## EXERCISE
Print the entries exactly as they appear, and omit any images.

(Recorded data)
........

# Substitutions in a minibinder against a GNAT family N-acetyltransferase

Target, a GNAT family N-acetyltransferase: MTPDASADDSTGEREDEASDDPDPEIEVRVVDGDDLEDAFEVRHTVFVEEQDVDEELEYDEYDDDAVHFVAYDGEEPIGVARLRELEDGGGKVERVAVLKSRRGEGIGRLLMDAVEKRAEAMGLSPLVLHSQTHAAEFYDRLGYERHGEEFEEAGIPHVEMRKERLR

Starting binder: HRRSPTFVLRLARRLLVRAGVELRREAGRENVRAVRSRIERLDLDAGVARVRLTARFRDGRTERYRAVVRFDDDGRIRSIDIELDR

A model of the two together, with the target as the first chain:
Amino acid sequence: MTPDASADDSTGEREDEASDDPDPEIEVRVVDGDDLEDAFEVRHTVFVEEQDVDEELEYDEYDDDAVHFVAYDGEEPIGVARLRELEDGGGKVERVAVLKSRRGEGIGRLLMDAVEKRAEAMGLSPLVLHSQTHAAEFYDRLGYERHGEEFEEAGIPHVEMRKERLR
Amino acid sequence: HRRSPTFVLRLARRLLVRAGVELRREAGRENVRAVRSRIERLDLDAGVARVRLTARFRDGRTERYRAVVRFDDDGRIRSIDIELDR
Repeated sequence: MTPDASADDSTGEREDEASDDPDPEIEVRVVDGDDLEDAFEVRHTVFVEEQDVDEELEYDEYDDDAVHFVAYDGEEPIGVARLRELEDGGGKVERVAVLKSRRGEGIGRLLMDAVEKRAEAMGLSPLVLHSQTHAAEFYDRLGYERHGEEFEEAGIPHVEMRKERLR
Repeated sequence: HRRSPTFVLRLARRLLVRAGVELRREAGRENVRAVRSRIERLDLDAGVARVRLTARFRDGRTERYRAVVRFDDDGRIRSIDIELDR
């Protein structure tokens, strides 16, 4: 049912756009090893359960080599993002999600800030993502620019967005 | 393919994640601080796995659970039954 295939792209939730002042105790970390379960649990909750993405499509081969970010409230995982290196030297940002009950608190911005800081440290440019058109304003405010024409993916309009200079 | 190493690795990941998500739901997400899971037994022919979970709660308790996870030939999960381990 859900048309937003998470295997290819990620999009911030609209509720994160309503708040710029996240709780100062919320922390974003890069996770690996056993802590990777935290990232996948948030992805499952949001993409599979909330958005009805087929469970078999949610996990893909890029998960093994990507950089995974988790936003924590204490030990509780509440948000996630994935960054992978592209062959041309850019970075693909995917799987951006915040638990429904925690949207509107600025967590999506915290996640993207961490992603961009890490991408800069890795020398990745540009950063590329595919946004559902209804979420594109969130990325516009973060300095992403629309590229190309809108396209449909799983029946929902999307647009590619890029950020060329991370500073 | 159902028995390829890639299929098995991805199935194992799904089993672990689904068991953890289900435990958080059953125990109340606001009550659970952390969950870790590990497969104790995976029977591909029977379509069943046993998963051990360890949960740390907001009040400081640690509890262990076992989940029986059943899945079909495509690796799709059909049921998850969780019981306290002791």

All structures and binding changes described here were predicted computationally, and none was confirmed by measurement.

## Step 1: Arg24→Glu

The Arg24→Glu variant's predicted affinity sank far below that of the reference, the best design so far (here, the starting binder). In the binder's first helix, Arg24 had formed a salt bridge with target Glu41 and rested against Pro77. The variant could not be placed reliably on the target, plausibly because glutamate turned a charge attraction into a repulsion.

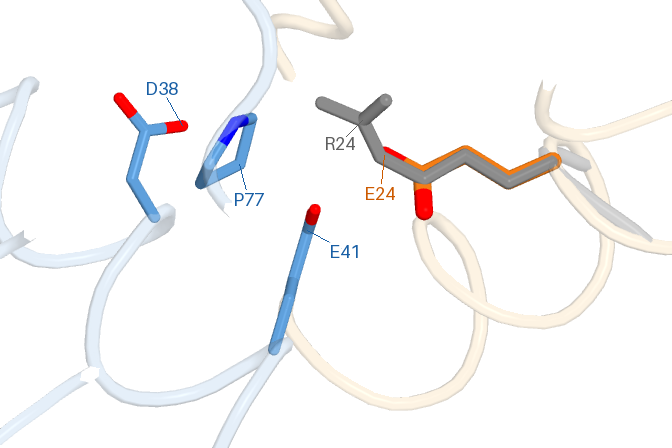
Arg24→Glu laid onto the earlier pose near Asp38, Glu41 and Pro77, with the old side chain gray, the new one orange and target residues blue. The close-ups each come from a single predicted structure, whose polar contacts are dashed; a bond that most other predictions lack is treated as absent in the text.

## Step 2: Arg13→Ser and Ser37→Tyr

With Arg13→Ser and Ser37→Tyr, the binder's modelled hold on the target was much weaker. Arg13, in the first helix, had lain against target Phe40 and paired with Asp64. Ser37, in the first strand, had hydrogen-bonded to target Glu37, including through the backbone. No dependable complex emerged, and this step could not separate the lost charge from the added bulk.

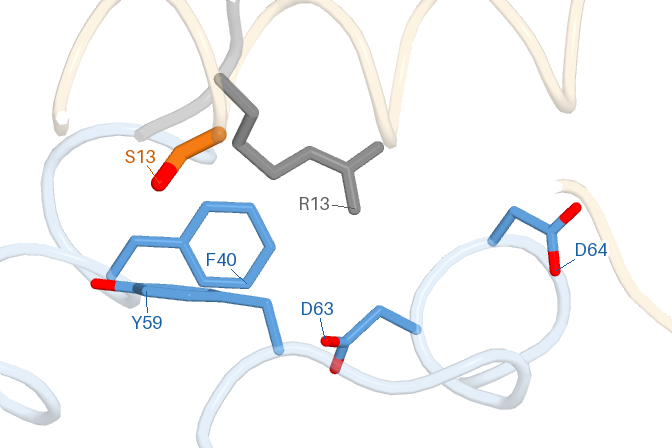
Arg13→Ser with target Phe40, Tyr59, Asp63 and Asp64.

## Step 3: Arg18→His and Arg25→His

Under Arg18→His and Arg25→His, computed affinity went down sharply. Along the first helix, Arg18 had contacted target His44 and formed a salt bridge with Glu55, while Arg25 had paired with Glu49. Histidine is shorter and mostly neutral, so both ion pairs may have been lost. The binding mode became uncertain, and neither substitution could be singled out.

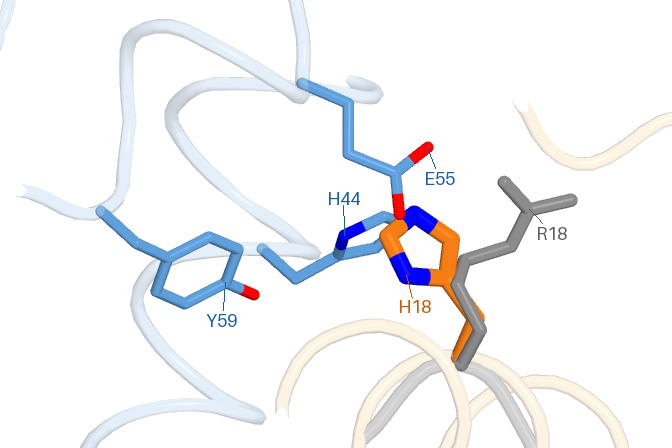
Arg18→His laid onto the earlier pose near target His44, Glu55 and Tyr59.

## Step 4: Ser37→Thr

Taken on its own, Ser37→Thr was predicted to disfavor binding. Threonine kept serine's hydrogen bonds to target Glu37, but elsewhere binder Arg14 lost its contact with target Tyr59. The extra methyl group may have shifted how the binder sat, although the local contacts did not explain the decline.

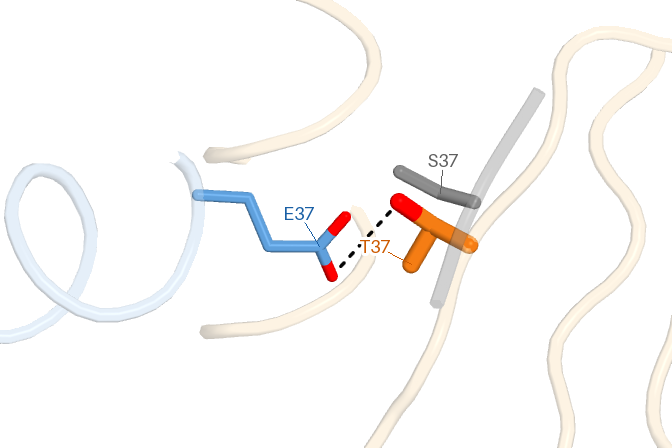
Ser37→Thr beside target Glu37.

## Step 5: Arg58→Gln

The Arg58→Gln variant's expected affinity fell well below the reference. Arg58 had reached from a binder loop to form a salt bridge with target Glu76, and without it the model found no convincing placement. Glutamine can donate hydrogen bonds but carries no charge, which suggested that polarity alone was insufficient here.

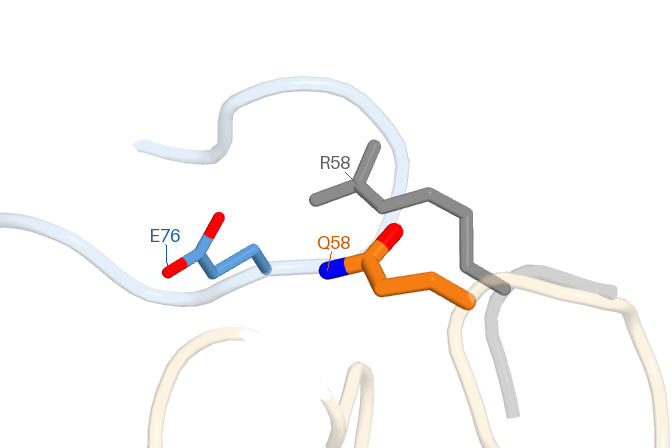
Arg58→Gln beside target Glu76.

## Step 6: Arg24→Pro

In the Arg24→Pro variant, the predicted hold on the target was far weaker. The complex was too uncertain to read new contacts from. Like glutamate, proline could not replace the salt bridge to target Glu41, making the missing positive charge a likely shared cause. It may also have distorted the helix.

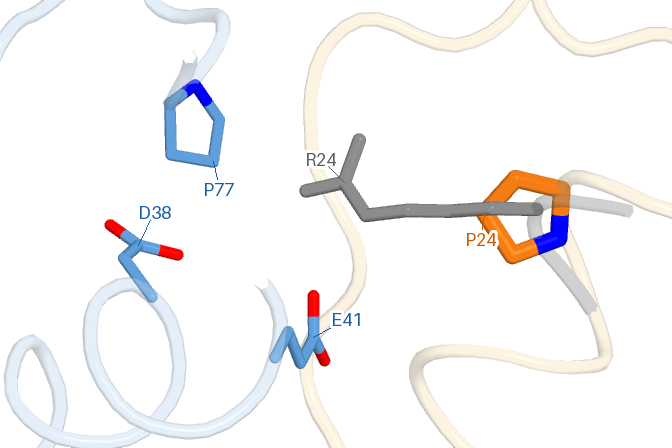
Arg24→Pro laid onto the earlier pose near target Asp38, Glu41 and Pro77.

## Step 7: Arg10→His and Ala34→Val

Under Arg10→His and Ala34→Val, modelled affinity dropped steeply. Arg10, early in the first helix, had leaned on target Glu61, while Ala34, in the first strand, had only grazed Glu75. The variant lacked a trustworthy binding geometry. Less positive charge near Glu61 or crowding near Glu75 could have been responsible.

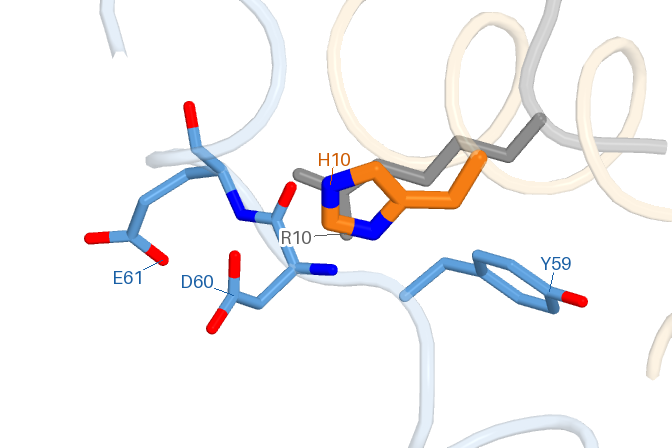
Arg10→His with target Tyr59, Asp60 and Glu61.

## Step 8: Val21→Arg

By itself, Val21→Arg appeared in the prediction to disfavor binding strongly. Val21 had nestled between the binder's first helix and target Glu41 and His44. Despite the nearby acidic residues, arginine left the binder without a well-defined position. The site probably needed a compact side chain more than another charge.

........

## TASK OUTPUT
# Substitutions in a minibinder against a GNAT family N-acetyltransferase

Target, a GNAT family N-acetyltransferase: MTPDASADDSTGEREDEASDDPDPEIEVRVVDGDDLEDAFEVRHTVFVEEQDVDEELEYDEYDDDAVHFVAYDGEEPIGVARLRELEDGGGKVERVAVLKSRRGEGIGRLLMDAVEKRAEAMGLSPLVLHSQTHAAEFYDRLGYERHGEEFEEAGIPHVEMRKERLR

Starting binder: HRRSPTFVLRLARRLLVRAGVELRREAGRENVRAVRSRIERLDLDAGVARVRLTARFRDGRTERYRAVVRFDDDGRIRSIDIELDR

A model of the two together, with the target as the first chain:
Amino acid sequence: MTPDASADDSTGEREDEASDDPDPEIEVRVVDGDDLEDAFEVRHTVFVEEQDVDEELEYDEYDDDAVHFVAYDGEEPIGVARLRELEDGGGKVERVAVLKSRRGEGIGRLLMDAVEKRAEAMGLSPLVLHSQTHAAEFYDRLGYERHGEEFEEAGIPHVEMRKERLR
Amino acid sequence: HRRSPTFVLRLARRLLVRAGVELRREAGRENVRAVRSRIERLDLDAGVARVRLTARFRDGRTERYRAVVRFDDDGRIRSIDIELDR
Repeated sequence: MTPDASADDSTGEREDEASDDPDPEIEVRVVDGDDLEDAFEVRHTVFVEEQDVDEELEYDEYDDDAVHFVAYDGEEPIGVARLRELEDGGGKVERVAVLKSRRGEGIGRLLMDAVEKRAEAMGLSPLVLHSQTHAAEFYDRLGYERHGEEFEEAGIPHVEMRKERLR
Repeated sequence: HRRSPTFVLRLARRLLVRAGVELRREAGRENVRAVRSRIERLDLDAGVARVRLTARFRDGRTERYRAVVRFDDDGRIRSIDIELDR
């Protein structure tokens, strides 16, 4: 049912756009090893359960080599993002999600800030993502620019967005 | 393919994640601080796995659970039954 295939792209939730002042105790970390379960649990909750993405499509081969970010409230995982290196030297940002009950608190911005800081440290440019058109304003405010024409993916309009200079 | 190493690795990941998500739901997400899971037994022919979970709660308790996870030939999960381990 859900048309937003998470295997290819990620999009911030609209509720994160309503708040710029996240709780100062919320922390974003890069996770690996056993802590990777935290990232996948948030992805499952949001993409599979909330958005009805087929469970078999949610996990893909890029998960093994990507950089995974988790936003924590204490030990509780509440948000996630994935960054992978592209062959041309850019970075693909995917799987951006915040638990429904925690949207509107600025967590999506915290996640993207961490992603961009890490991408800069890795020398990745540009950063590329595919946004559902209804979420594109969130990325516009973060300095992403629309590229190309809108396209449909799983029946929902999307647009590619890029950020060329991370500073 | 159902028995390829890639299929098995991805199935194992799904089993672990689904068991953890289900435990958080059953125990109340606001009550659970952390969950870790590990497969104790995976029977591909029977379509069943046993998963051990360890949960740390907001009040400081640690509890262990076992989940029986059943899945079909495509690796799709059909049921998850969780019981306290002791």

All structures and binding changes described here were predicted computationally, and none was confirmed by measurement.

## Step 1: Arg24→Glu

The Arg24→Glu variant's predicted affinity sank far below that of the reference, the best design so far (here, the starting binder). In the binder's first helix, Arg24 had formed a salt bridge with target Glu41 and rested against Pro77. The variant could not be placed reliably on the target, plausibly because glutamate turned a charge attraction into a repulsion.

Arg24→Glu laid onto the earlier pose near Asp38, Glu41 and Pro77, with the old side chain gray, the new one orange and target residues blue. The close-ups each come from a single predicted structure, whose polar contacts are dashed; a bond that most other predictions lack is treated as absent in the text.

## Step 2: Arg13→Ser and Ser37→Tyr

With Arg13→Ser and Ser37→Tyr, the binder's modelled hold on the target was much weaker. Arg13, in the first helix, had lain against target Phe40 and paired with Asp64. Ser37, in the first strand, had hydrogen-bonded to target Glu37, including through the backbone. No dependable complex emerged, and this step could not separate the lost charge from the added bulk.

Arg13→Ser with target Phe40, Tyr59, Asp63 and Asp64.

## Step 3: Arg18→His and Arg25→His

Under Arg18→His and Arg25→His, computed affinity went down sharply. Along the first helix, Arg18 had contacted target His44 and formed a salt bridge with Glu55, while Arg25 had paired with Glu49. Histidine is shorter and mostly neutral, so both ion pairs may have been lost. The binding mode became uncertain, and neither substitution could be singled out.

Arg18→His laid onto the earlier pose near target His44, Glu55 and Tyr59.

## Step 4: Ser37→Thr

Taken on its own, Ser37→Thr was predicted to disfavor binding. Threonine kept serine's hydrogen bonds to target Glu37, but elsewhere binder Arg14 lost its contact with target Tyr59. The extra methyl group may have shifted how the binder sat, although the local contacts did not explain the decline.

Ser37→Thr beside target Glu37.

## Step 5: Arg58→Gln

The Arg58→Gln variant's expected affinity fell well below the reference. Arg58 had reached from a binder loop to form a salt bridge with target Glu76, and without it the model found no convincing placement. Glutamine can donate hydrogen bonds but carries no charge, which suggested that polarity alone was insufficient here.

Arg58→Gln beside target Glu76.

## Step 6: Arg24→Pro

In the Arg24→Pro variant, the predicted hold on the target was far weaker. The complex was too uncertain to read new contacts from. Like glutamate, proline could not replace the salt bridge to target Glu41, making the missing positive charge a likely shared cause. It may also have distorted the helix.

Arg24→Pro laid onto the earlier pose near target Asp38, Glu41 and Pro77.

## Step 7: Arg10→His and Ala34→Val

Under Arg10→His and Ala34→Val, modelled affinity dropped steeply. Arg10, early in the first helix, had leaned on target Glu61, while Ala34, in the first strand, had only grazed Glu75. The variant lacked a trustworthy binding geometry. Less positive charge near Glu61 or crowding near Glu75 could have been responsible.

Arg10→His with target Tyr59, Asp60 and Glu61.

## Step 8: Val21→Arg

By itself, Val21→Arg appeared in the prediction to disfavor binding strongly. Val21 had nestled between the binder's first helix and target Glu41 and His44. Despite the nearby acidic residues, arginine left the binder without a well-defined position. The site probably needed a compact side chain more than another charge.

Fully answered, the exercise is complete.